= EXERCISE DESCRIPTION =
Give back exactly the lines of the data below, starting with the line that has "The site lay" and going on through the line that has "Here is the".

= DATA FOR THIS EXERCISE =
◇ ◇ ◇ ◇ ◇ ◇ ◇

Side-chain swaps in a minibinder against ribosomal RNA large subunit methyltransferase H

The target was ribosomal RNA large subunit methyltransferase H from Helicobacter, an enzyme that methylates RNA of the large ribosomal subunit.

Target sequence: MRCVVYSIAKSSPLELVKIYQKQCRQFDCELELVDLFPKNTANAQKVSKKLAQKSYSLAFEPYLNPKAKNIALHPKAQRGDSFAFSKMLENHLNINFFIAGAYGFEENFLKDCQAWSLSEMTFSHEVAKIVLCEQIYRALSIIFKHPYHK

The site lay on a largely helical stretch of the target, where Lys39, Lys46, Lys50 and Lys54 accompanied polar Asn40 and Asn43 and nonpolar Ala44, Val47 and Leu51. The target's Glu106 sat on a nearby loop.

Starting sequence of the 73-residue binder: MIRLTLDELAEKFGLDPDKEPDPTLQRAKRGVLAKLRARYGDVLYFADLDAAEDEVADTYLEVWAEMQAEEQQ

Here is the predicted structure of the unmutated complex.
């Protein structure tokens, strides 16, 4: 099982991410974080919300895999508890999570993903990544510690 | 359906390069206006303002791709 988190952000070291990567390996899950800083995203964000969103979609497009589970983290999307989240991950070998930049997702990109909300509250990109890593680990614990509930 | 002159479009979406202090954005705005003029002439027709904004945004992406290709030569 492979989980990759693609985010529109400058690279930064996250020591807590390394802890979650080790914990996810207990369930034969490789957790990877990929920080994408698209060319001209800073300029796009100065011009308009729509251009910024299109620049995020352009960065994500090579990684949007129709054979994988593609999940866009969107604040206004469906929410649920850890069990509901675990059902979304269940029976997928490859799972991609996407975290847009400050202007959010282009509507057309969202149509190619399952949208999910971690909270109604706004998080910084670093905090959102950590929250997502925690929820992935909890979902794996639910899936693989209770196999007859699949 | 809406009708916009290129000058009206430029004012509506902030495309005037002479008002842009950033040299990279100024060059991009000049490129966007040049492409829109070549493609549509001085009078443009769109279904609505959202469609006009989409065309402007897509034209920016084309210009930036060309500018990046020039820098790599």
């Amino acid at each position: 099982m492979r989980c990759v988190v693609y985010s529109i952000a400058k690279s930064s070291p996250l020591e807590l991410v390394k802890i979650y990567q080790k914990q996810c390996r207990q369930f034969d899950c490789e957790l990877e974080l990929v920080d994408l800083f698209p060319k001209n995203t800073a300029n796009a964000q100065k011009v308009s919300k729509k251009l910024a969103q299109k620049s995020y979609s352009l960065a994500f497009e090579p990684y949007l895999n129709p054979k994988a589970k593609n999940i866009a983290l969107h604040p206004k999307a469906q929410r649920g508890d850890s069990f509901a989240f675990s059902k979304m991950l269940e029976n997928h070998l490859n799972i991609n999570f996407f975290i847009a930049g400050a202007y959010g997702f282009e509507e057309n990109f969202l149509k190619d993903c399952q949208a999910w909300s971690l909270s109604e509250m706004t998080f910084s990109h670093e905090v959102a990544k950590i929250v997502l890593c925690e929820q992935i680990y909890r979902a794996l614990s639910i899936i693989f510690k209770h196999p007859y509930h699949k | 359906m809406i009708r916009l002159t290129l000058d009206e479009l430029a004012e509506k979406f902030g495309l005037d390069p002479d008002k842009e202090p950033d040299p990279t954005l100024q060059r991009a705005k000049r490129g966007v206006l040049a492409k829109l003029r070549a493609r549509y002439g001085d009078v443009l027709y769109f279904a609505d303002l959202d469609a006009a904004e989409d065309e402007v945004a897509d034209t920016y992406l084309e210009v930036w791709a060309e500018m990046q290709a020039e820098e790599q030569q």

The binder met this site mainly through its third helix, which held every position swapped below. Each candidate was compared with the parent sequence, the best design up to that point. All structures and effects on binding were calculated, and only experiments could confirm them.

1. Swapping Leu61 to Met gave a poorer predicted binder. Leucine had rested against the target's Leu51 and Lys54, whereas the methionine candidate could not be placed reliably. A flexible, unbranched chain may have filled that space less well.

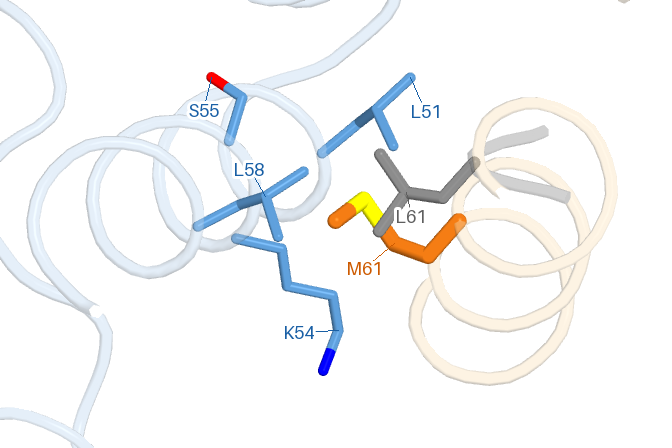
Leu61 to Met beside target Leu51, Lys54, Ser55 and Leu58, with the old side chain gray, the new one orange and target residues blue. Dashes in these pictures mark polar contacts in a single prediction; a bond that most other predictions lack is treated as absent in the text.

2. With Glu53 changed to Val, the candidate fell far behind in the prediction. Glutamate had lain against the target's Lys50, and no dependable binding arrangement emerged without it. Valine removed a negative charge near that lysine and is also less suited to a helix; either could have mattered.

◇ ◇ ◇ ◇ ◇ ◇ ◇

= RESULT OF THIS TASK =
The site lay on a largely helical stretch of the target, where Lys39, Lys46, Lys50 and Lys54 accompanied polar Asn40 and Asn43 and nonpolar Ala44, Val47 and Leu51. The target's Glu106 sat on a nearby loop.

Starting sequence of the 73-residue binder: MIRLTLDELAEKFGLDPDKEPDPTLQRAKRGVLAKLRARYGDVLYFADLDAAEDEVADTYLEVWAEMQAEEQQ

Here is the predicted structure of the unmutated complex.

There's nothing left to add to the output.